Я направился к дому, дверь отворила женщина. Она была в возрасте, ухожена и по-своему красива. Отец предупреждал, что в имении меня будет ждать сиделка, которая позаботится обо мне. Звали ее Клавдия Васильевна.
– Наконец-то вы пожаловали, – сказала она, по-доброму вытирая руки о фартук, видимо, после готовки.
– Здравствуйте, Клавдия Васильевна. Извиняюсь за столь поздний приезд.
– Ну не стойте, не стойте, проходите!

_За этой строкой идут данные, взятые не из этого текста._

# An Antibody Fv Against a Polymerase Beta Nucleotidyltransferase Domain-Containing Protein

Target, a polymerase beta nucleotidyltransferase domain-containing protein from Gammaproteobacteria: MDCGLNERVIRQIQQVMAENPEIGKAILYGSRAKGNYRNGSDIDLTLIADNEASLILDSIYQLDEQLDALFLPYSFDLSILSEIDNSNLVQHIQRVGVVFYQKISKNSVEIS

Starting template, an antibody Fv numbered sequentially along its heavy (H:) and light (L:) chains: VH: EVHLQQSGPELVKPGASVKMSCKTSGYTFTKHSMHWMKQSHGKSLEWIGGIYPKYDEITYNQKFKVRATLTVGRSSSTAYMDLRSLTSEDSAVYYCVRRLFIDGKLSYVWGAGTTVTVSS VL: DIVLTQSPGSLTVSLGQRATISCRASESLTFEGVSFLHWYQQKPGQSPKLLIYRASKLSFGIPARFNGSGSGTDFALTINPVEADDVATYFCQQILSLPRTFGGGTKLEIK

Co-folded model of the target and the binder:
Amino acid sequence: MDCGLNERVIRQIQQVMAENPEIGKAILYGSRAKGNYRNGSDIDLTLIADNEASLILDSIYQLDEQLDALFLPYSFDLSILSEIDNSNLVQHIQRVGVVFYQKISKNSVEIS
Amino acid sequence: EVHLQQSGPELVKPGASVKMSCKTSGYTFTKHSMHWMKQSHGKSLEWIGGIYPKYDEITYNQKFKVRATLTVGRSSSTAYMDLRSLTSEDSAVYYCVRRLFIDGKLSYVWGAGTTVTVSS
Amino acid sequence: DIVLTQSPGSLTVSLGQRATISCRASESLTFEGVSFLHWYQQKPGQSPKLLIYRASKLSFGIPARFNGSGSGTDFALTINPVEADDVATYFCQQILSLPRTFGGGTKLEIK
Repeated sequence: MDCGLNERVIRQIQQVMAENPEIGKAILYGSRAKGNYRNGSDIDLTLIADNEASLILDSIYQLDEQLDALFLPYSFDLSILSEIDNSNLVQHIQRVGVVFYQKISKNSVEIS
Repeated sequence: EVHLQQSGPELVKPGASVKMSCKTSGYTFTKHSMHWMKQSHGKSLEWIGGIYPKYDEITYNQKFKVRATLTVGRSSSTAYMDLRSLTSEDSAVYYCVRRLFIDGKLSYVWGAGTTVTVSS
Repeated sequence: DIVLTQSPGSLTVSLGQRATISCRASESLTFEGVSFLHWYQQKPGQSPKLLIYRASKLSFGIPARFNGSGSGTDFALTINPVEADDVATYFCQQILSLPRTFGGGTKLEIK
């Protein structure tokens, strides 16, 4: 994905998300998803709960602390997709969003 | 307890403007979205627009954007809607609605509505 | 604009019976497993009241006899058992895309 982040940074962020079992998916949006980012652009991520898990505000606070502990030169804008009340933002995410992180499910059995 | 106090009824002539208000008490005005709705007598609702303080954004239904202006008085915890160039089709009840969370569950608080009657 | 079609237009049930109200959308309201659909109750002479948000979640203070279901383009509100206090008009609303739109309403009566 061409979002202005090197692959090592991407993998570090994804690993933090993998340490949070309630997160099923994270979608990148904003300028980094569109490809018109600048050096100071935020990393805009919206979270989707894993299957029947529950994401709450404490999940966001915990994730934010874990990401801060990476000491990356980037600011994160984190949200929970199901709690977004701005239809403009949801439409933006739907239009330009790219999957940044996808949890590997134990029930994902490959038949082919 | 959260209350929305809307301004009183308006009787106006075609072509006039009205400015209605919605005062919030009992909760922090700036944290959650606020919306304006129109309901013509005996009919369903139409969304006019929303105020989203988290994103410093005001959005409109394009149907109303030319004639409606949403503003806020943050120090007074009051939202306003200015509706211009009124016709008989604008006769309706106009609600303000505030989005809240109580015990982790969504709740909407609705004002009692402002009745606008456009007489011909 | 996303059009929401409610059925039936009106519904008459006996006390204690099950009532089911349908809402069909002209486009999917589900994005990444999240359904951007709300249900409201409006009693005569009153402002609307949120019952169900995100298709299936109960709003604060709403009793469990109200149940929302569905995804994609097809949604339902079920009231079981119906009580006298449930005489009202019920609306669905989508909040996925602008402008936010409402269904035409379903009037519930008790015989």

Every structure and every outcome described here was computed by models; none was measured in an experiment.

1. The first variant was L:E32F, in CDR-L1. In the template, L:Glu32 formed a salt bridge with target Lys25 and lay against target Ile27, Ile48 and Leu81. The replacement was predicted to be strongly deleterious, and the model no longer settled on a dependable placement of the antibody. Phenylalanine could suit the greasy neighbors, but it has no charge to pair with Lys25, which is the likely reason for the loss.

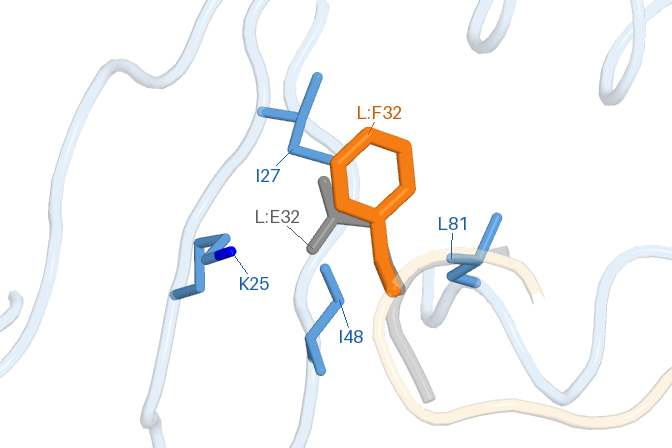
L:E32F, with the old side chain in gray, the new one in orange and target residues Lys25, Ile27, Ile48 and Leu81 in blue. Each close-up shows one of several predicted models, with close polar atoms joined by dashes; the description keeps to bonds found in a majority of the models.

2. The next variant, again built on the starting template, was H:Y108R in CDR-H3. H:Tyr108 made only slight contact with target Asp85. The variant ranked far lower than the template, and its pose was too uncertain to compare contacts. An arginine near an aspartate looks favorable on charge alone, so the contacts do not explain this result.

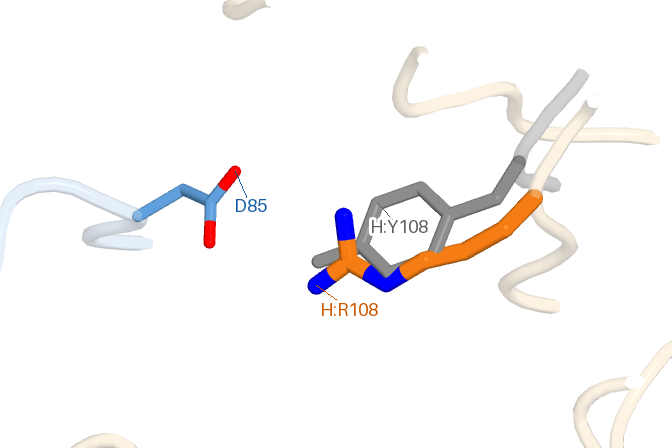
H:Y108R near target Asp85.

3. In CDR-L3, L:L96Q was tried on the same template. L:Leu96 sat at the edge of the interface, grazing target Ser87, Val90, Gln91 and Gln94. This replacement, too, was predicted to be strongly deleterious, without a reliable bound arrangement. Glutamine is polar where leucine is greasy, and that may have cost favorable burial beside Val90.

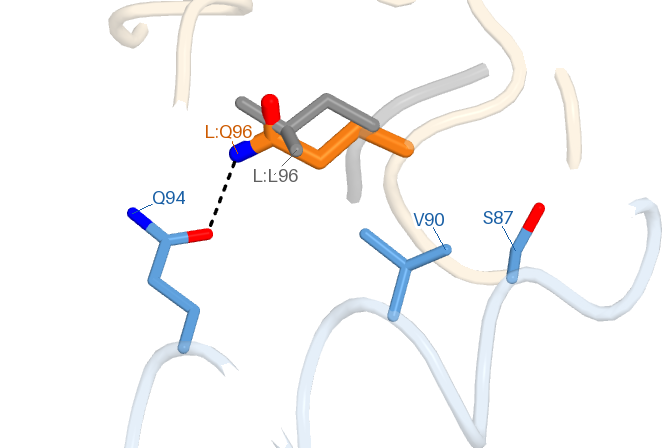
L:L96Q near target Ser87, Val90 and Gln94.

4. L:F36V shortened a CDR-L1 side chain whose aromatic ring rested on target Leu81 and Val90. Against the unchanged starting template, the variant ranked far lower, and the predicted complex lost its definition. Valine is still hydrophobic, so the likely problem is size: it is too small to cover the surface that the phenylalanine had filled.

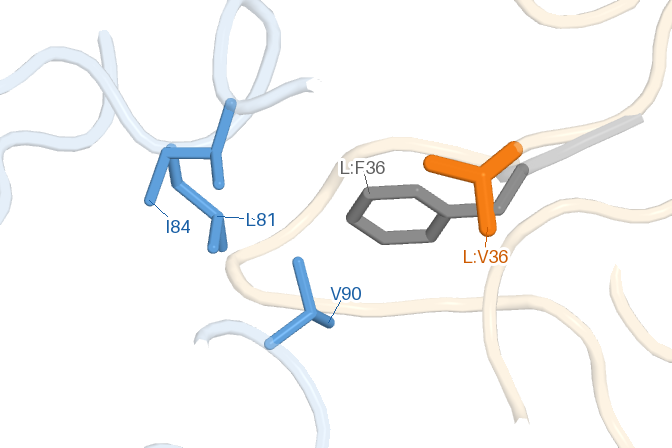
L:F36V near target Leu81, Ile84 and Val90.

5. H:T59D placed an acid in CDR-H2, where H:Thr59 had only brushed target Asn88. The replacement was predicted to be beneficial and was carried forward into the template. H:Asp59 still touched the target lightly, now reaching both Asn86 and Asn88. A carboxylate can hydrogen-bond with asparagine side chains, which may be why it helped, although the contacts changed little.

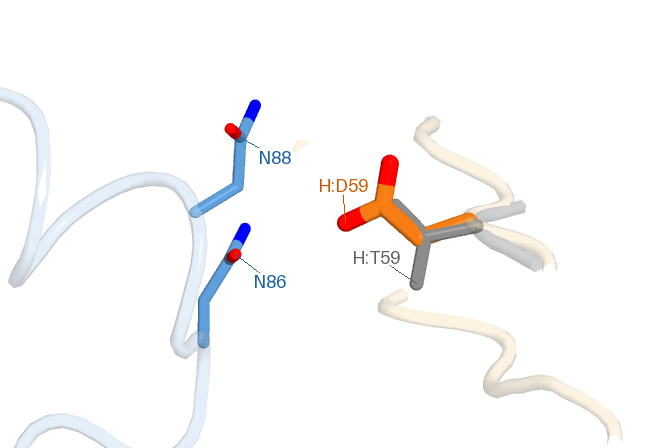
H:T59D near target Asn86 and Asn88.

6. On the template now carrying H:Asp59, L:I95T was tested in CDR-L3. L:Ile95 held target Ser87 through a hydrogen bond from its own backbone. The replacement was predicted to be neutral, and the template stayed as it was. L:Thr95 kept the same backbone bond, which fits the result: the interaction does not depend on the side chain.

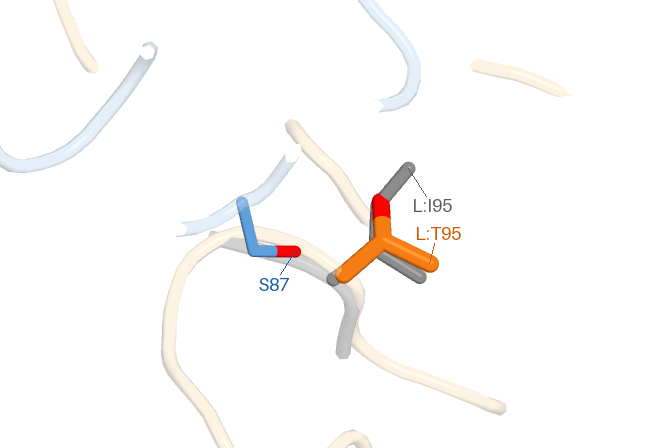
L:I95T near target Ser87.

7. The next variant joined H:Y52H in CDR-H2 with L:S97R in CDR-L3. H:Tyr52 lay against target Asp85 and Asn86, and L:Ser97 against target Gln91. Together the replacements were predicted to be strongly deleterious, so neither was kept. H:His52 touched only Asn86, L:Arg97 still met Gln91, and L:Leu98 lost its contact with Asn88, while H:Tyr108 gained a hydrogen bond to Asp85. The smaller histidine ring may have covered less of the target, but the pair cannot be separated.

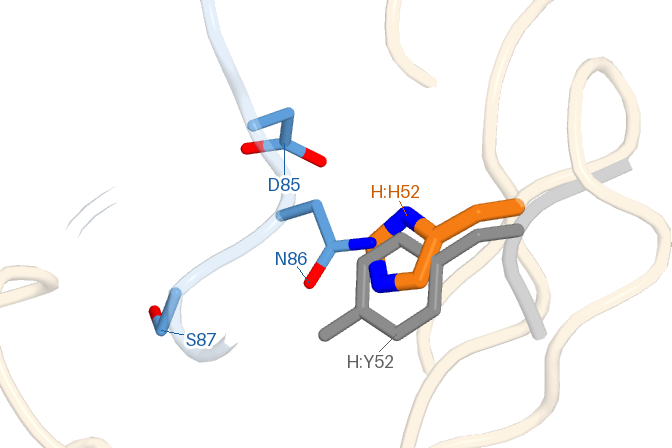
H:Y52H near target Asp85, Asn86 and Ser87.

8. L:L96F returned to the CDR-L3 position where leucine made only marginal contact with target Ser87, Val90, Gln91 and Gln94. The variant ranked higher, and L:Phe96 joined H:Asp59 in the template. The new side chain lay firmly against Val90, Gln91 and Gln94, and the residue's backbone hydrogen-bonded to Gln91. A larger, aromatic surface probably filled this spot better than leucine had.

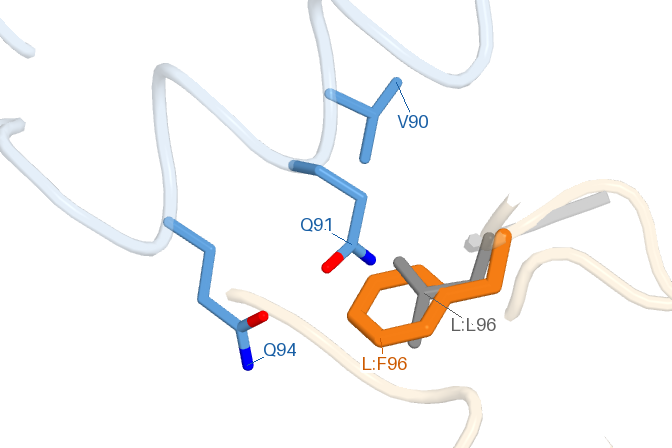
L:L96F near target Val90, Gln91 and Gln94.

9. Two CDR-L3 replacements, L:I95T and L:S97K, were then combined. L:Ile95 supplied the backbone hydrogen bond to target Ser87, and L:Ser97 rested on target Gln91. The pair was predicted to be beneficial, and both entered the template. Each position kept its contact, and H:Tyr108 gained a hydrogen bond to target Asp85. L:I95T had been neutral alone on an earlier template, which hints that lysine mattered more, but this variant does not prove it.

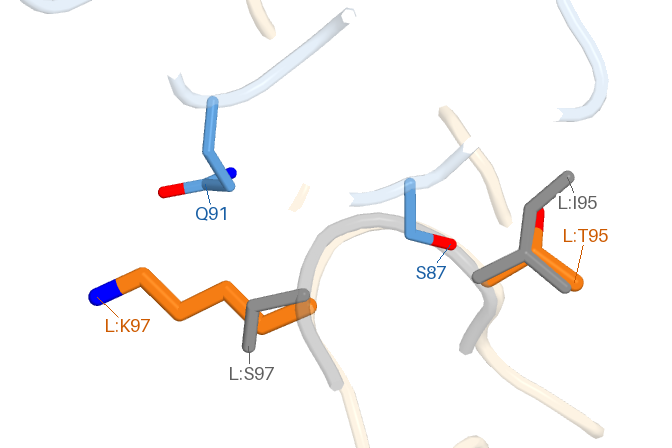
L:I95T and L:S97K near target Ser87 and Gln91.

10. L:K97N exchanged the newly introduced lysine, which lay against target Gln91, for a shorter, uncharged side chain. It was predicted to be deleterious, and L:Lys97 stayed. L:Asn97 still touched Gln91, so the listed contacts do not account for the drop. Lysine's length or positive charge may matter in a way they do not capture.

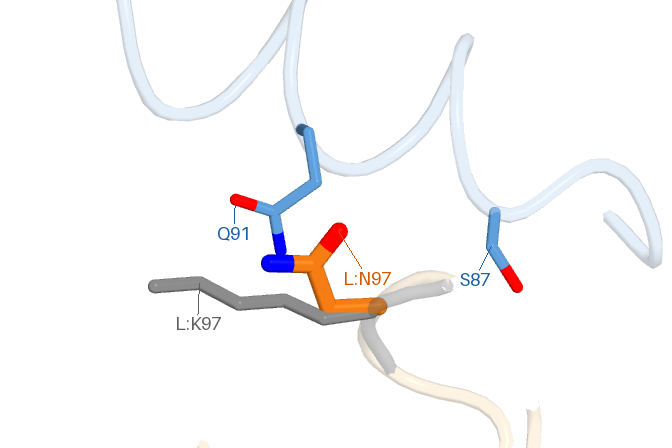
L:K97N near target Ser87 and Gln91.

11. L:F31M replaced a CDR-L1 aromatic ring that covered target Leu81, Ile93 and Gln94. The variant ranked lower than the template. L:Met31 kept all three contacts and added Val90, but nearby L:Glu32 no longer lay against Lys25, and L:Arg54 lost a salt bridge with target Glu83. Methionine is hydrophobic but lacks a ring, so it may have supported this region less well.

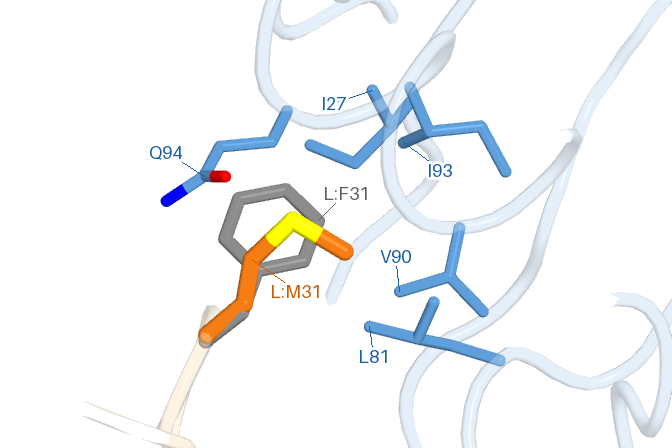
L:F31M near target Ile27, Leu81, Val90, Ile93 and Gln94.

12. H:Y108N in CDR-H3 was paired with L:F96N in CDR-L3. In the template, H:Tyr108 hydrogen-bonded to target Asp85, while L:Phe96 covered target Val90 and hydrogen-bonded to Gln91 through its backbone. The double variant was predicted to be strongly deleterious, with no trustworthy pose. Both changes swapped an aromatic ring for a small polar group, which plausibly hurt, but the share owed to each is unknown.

Вы, наверное, очень устали и голодны? – спросила она так, будто в чем-то виновата.
Желудок был пуст, но есть мне не хотелось. Наверное, это из-за нового места.
– Нет, я не голоден, а вот спать хочу.
– Тогда давайте я вас проведу в вашу комнату. Она развернулась, и я пошел за ней.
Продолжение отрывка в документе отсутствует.